## THE TASK
Go to the line holding "## The target's S92 loop and adjoining strand" in the data below and repeat it exactly, then each line after it up to and including the one holding "L to I at position 99, beside". Omit pictures.

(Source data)
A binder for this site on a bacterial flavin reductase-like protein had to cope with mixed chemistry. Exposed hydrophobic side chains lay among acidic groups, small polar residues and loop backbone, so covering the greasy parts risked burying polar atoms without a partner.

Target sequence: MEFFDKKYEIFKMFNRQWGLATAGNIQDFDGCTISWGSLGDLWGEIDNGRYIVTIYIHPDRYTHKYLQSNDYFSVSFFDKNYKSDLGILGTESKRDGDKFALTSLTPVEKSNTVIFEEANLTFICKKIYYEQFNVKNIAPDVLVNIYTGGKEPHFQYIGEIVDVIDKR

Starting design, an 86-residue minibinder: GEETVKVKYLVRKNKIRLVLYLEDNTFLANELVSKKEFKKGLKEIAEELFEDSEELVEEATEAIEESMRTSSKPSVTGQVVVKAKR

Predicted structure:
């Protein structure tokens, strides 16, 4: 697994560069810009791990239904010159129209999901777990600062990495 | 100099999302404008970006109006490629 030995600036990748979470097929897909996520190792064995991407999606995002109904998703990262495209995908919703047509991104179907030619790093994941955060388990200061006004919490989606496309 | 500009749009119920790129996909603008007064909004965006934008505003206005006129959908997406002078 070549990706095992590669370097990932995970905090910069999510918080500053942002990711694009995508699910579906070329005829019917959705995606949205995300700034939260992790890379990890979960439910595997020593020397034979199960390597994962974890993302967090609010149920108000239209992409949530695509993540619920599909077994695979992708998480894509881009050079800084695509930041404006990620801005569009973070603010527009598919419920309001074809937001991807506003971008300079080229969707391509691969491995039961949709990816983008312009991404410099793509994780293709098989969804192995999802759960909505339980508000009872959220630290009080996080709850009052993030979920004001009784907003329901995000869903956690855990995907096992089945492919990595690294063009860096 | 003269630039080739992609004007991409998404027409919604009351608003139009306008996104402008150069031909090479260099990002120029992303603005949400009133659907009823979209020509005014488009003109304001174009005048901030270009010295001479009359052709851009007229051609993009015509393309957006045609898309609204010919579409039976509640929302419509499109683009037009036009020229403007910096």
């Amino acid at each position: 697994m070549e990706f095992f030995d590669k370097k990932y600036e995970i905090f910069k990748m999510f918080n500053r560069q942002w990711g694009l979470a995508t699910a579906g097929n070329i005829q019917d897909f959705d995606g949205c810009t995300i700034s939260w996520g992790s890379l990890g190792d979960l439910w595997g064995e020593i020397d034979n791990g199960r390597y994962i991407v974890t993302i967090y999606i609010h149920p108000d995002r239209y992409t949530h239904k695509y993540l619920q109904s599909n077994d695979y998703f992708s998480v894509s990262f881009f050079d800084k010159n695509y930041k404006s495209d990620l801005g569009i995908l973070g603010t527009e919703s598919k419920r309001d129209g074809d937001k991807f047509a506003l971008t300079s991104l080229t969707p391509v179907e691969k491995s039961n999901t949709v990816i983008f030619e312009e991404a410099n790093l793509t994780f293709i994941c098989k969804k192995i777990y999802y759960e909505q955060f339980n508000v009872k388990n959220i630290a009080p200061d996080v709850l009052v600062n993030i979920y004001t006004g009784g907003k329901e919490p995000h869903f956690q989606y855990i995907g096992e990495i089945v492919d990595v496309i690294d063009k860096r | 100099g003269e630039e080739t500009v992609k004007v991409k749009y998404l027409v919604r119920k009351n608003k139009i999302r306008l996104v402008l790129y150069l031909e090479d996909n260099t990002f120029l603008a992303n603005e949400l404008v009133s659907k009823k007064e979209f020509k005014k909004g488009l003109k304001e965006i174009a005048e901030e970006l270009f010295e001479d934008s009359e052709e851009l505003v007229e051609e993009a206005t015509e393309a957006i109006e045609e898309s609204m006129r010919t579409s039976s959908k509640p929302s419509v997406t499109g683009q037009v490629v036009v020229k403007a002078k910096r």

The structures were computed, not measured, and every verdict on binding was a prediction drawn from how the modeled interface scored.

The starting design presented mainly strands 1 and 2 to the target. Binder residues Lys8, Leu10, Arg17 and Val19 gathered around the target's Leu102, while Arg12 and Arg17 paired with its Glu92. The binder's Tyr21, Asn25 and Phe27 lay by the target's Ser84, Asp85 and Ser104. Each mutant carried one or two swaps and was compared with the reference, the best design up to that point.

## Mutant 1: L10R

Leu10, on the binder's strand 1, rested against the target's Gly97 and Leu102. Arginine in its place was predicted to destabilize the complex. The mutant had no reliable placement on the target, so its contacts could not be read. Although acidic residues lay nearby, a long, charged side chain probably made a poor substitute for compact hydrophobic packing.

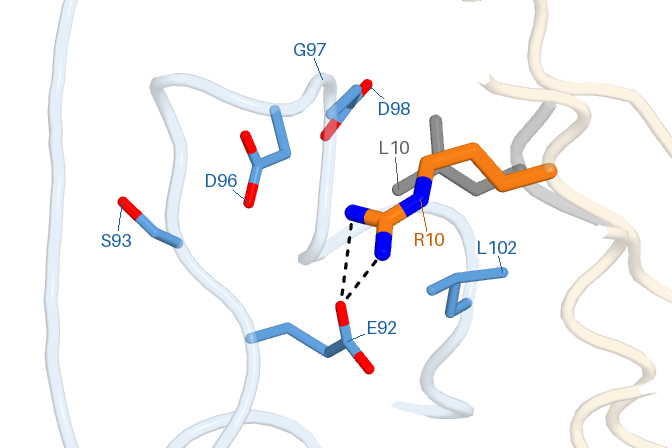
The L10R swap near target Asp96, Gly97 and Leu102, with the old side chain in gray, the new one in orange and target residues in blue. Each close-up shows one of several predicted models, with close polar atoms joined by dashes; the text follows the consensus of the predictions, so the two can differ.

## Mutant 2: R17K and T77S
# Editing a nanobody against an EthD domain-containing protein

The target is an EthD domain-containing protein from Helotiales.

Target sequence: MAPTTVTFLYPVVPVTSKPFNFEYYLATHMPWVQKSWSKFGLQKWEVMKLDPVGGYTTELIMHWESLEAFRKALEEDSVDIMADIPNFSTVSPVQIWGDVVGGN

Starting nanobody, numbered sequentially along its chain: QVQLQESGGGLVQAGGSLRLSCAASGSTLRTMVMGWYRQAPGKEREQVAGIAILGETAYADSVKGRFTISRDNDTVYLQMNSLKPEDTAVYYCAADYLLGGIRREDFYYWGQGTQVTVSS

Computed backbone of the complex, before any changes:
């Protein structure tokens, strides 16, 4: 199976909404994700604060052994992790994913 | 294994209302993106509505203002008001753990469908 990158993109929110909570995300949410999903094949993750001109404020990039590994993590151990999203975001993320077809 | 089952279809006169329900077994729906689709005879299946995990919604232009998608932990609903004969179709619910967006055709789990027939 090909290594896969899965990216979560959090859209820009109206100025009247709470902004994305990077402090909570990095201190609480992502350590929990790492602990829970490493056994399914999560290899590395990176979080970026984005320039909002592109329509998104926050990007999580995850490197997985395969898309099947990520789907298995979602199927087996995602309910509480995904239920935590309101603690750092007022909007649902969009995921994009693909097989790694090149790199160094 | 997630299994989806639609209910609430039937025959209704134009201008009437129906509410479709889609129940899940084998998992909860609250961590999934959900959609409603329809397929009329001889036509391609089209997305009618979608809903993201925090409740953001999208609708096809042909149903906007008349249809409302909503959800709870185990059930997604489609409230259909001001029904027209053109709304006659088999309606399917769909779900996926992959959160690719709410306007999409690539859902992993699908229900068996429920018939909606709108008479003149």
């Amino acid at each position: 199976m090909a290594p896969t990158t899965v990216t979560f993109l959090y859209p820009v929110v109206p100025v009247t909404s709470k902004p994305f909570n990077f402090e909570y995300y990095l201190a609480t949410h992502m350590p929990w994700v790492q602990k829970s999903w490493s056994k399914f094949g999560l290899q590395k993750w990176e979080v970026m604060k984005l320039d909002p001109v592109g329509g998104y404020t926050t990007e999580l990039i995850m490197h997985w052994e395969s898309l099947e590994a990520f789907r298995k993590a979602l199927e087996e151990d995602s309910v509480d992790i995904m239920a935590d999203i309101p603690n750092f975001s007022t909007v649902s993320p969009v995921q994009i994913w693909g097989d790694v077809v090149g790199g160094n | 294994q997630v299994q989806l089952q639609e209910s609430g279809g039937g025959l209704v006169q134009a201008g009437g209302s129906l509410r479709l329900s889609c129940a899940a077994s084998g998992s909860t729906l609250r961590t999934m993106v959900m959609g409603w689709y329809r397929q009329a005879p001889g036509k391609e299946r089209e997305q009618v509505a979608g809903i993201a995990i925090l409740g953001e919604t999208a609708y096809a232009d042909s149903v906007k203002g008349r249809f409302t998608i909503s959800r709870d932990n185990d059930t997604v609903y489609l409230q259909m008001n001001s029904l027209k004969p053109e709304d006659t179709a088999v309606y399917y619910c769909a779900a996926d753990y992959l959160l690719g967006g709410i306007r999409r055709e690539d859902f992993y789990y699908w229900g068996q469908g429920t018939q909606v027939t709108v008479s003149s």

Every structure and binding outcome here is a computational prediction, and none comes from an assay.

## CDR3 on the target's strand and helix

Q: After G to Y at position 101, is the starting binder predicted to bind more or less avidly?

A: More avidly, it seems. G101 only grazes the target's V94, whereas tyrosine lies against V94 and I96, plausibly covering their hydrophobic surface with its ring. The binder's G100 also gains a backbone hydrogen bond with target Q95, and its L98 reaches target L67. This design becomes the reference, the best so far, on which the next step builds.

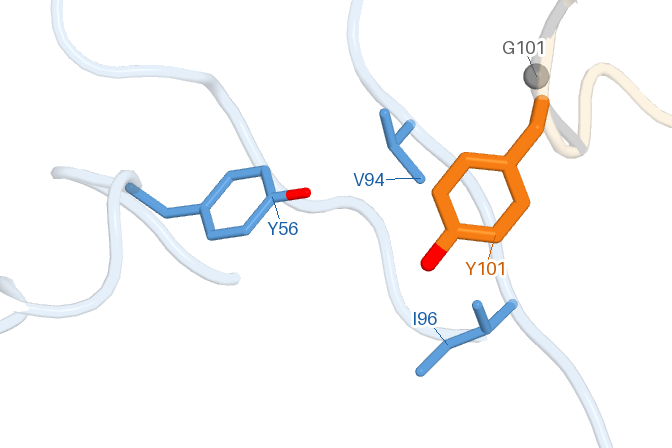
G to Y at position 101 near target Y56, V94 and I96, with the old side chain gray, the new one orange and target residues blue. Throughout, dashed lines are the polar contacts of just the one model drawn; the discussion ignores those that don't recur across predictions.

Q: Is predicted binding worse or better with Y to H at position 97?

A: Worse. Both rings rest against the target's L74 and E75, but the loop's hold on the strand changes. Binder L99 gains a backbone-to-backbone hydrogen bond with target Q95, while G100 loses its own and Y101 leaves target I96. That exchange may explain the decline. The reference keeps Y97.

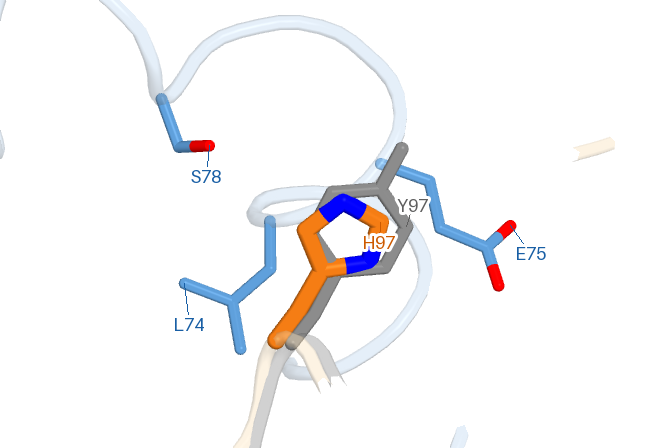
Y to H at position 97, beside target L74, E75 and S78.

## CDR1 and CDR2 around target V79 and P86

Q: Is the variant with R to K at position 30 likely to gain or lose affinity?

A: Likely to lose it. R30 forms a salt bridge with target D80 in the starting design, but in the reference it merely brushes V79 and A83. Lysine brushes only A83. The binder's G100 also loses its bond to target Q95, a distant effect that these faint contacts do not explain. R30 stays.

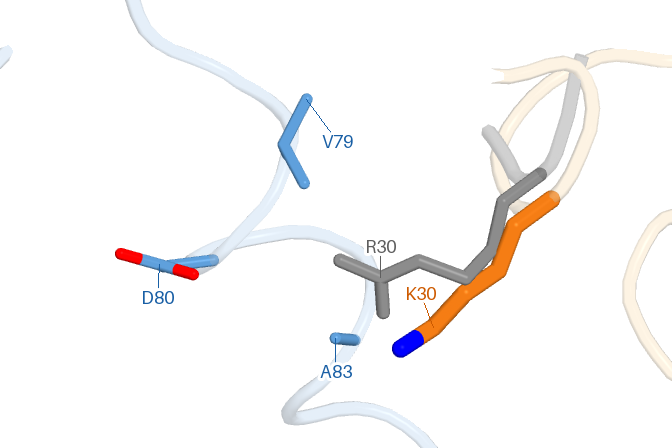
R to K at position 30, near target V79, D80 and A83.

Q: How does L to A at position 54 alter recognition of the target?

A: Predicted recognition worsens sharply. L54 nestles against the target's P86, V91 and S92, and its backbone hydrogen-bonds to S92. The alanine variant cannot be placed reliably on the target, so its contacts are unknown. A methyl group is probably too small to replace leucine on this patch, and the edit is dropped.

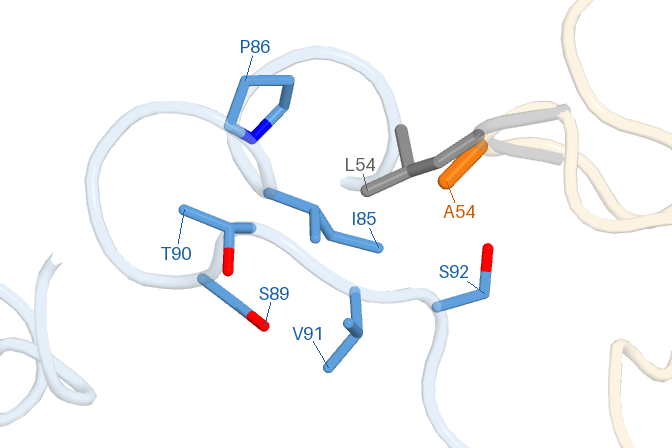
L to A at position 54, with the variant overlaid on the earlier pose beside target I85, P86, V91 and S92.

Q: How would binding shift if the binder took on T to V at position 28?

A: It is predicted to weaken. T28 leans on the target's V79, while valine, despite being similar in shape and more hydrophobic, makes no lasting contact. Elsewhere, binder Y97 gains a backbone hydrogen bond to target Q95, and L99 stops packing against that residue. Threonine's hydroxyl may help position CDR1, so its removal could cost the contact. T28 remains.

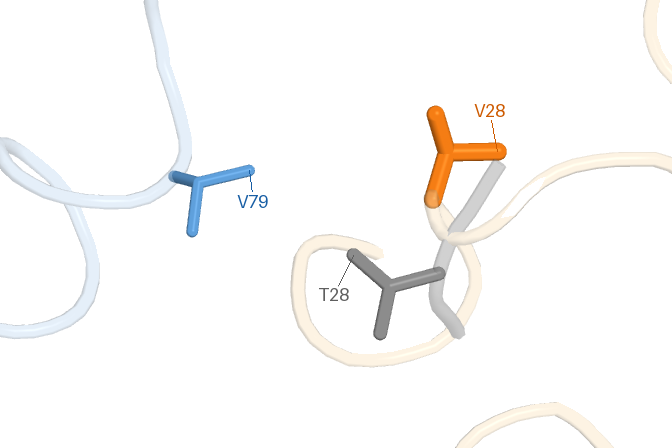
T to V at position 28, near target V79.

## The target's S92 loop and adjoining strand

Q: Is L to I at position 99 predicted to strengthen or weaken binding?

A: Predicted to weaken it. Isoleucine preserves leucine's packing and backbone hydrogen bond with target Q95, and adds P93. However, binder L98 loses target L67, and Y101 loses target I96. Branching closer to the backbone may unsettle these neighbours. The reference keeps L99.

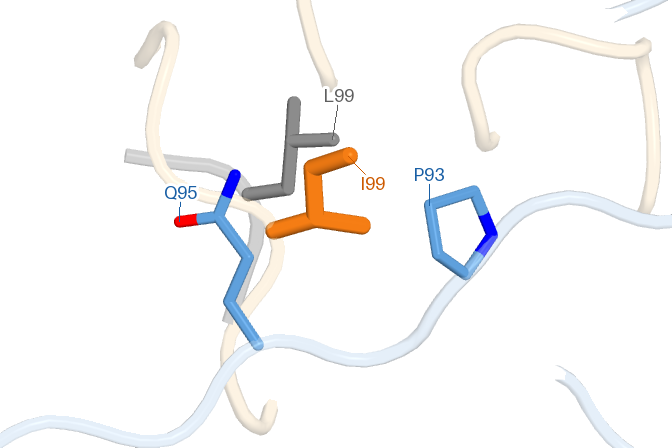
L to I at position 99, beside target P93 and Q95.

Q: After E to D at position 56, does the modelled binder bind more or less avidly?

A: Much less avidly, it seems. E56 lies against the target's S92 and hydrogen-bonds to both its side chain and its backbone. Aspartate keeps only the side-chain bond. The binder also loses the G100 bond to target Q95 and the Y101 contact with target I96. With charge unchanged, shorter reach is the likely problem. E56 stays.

## ANSWER SECTION
## The target's S92 loop and adjoining strand

Q: Is L to I at position 99 predicted to strengthen or weaken binding?

A: Predicted to weaken it. Isoleucine preserves leucine's packing and backbone hydrogen bond with target Q95, and adds P93. However, binder L98 loses target L67, and Y101 loses target I96. Branching closer to the backbone may unsettle these neighbours. The reference keeps L99.

L to I at position 99, beside target P93 and Q95.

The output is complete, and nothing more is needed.